• [Goal of the exercise]: Reproduce the line that contains "Pro108→Val beside target Asp79 and Phe81." and every line after it through the end of the records, exactly, with nothing added.

• [Extracted entries]:

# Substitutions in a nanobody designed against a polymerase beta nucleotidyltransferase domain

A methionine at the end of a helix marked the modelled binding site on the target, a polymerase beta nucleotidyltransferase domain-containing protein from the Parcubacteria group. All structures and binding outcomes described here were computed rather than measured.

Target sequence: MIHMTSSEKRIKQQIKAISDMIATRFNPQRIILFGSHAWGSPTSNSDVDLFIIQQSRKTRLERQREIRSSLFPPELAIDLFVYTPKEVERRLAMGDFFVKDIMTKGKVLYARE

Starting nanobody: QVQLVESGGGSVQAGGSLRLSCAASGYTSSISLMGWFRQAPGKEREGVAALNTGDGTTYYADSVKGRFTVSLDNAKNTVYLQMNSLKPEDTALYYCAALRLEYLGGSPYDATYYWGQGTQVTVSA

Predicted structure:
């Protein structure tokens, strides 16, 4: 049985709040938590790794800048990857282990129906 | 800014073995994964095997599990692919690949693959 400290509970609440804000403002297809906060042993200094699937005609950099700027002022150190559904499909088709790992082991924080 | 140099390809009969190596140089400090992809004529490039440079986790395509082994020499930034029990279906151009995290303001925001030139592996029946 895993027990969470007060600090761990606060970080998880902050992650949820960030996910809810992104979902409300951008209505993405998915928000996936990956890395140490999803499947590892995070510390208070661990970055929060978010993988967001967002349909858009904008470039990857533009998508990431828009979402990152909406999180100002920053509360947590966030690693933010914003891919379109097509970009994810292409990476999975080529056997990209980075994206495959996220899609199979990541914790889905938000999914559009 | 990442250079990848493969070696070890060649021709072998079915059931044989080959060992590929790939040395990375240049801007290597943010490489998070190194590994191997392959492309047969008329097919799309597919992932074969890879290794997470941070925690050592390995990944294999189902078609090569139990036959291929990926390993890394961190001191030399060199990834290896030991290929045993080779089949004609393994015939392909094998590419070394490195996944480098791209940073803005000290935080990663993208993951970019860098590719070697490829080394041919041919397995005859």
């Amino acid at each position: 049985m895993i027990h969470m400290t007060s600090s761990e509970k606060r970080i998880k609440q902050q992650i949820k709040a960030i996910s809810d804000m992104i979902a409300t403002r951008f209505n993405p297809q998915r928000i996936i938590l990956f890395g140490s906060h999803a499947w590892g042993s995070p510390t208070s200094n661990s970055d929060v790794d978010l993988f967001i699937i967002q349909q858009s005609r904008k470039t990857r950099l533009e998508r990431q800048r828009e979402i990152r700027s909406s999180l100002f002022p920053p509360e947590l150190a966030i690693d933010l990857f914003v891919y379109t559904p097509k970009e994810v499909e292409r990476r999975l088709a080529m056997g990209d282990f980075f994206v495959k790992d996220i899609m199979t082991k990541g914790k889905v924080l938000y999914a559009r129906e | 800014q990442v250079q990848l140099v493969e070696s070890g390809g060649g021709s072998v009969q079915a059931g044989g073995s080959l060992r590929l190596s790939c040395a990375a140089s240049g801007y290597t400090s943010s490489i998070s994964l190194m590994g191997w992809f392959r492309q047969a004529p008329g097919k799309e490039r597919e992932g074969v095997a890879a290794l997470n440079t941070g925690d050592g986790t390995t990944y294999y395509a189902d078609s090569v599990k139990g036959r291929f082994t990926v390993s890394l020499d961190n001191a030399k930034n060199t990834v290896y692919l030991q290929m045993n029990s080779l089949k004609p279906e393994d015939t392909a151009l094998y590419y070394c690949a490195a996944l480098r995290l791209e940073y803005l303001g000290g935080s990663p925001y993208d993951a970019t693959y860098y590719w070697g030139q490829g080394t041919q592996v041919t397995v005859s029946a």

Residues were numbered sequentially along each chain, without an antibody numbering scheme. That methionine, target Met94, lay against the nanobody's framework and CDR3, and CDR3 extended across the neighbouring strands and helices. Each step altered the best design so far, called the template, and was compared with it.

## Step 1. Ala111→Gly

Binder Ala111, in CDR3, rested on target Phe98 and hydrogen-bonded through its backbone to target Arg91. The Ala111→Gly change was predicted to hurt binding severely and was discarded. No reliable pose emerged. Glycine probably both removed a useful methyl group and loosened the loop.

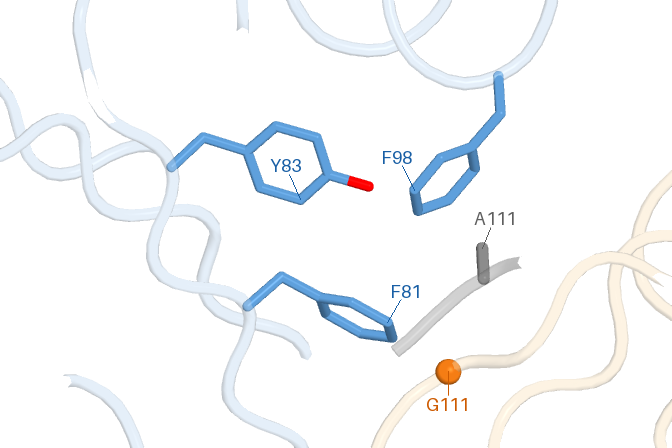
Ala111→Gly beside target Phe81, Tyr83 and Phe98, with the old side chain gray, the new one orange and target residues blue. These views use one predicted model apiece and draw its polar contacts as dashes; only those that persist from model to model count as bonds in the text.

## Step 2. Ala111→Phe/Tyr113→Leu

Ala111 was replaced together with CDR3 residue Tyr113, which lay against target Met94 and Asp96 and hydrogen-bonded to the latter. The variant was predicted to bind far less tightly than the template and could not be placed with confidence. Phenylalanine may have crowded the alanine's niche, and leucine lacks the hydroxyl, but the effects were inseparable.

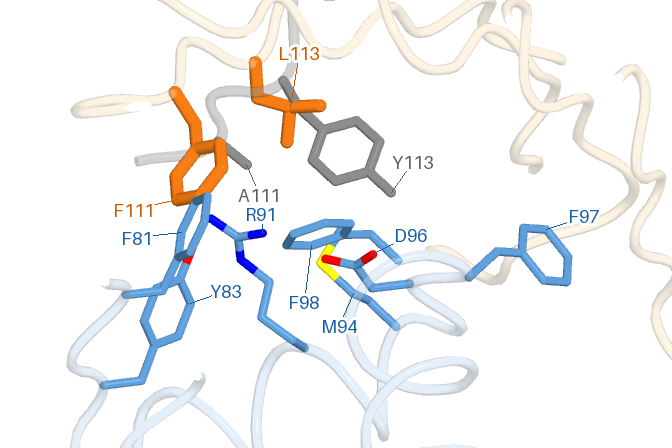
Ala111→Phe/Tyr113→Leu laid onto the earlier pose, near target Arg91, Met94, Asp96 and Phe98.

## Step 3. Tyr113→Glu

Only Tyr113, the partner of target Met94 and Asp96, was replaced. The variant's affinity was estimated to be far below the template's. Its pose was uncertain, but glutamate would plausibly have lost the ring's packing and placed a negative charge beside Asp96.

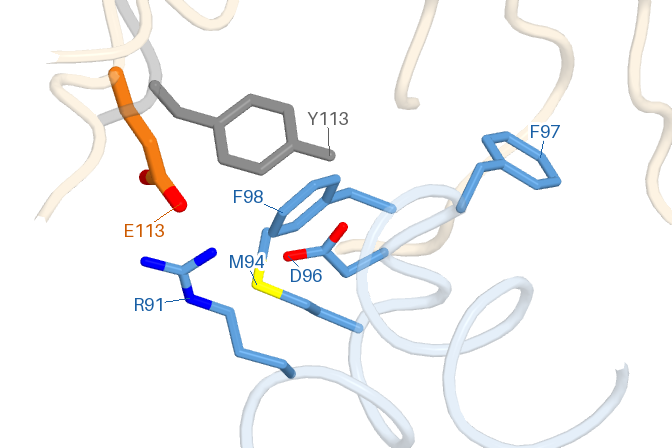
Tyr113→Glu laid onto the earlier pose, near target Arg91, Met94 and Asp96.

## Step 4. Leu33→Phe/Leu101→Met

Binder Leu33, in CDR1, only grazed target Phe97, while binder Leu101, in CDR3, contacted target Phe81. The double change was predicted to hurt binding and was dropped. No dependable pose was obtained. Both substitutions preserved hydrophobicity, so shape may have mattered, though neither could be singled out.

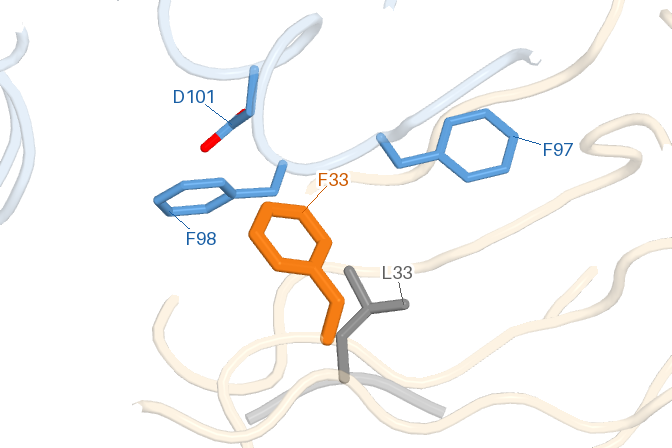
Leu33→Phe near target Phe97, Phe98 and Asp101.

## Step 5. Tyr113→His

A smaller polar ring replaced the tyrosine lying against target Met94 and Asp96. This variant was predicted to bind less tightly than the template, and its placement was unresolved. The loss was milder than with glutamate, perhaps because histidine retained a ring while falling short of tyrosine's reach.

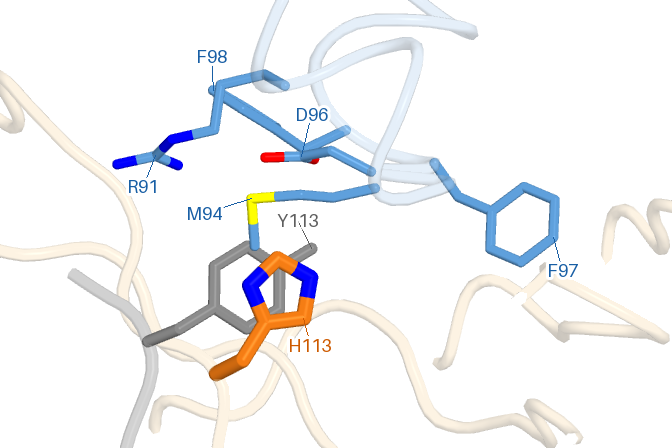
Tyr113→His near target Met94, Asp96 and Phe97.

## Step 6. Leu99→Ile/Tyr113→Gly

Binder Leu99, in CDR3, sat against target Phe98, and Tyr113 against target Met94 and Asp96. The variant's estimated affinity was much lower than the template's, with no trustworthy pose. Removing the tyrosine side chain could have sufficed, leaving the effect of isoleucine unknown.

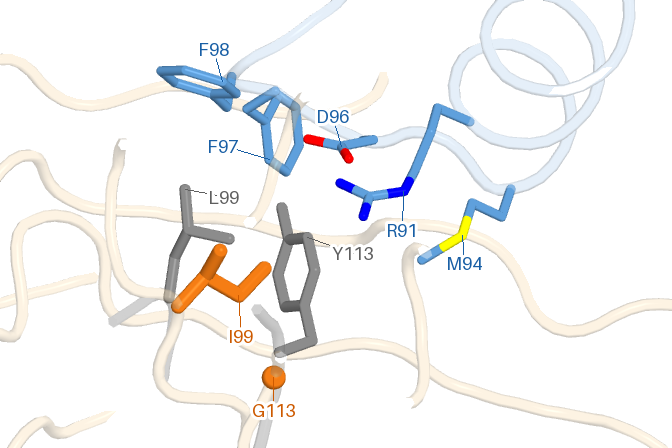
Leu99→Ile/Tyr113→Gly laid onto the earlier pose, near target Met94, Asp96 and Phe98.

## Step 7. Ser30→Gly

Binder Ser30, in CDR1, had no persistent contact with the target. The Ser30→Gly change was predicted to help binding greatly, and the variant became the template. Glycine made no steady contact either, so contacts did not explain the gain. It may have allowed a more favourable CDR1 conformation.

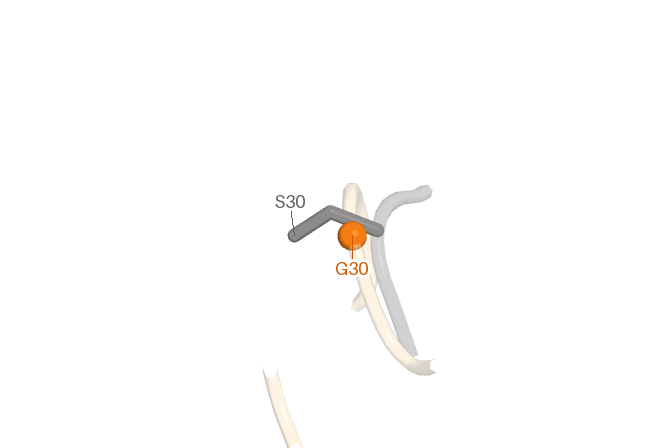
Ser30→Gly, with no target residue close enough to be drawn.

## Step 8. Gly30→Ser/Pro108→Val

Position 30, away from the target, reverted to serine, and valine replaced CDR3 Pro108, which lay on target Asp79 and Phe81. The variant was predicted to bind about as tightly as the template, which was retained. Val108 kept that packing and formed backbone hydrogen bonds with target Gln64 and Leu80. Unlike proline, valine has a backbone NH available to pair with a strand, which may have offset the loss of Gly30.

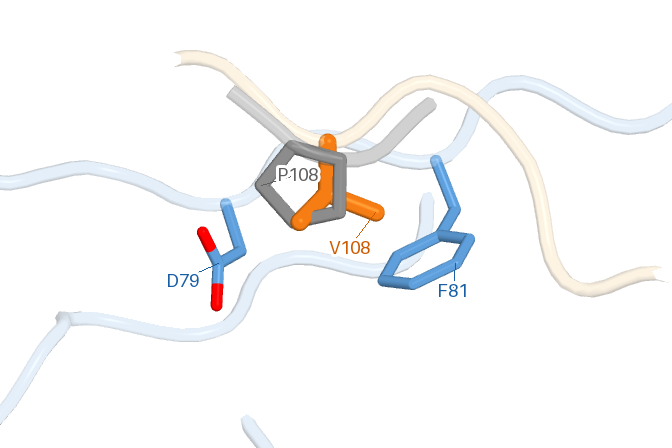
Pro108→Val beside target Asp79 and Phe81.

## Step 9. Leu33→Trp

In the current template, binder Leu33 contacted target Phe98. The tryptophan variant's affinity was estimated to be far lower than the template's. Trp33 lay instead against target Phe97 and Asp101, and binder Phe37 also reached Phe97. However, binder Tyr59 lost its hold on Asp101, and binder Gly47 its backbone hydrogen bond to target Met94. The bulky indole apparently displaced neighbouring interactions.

• [Exercise response]:
Pro108→Val beside target Asp79 and Phe81.

## Step 9. Leu33→Trp

In the current template, binder Leu33 contacted target Phe98. The tryptophan variant's affinity was estimated to be far lower than the template's. Trp33 lay instead against target Phe97 and Asp101, and binder Phe37 also reached Phe97. However, binder Tyr59 lost its hold on Asp101, and binder Gly47 its backbone hydrogen bond to target Met94. The bulky indole apparently displaced neighbouring interactions.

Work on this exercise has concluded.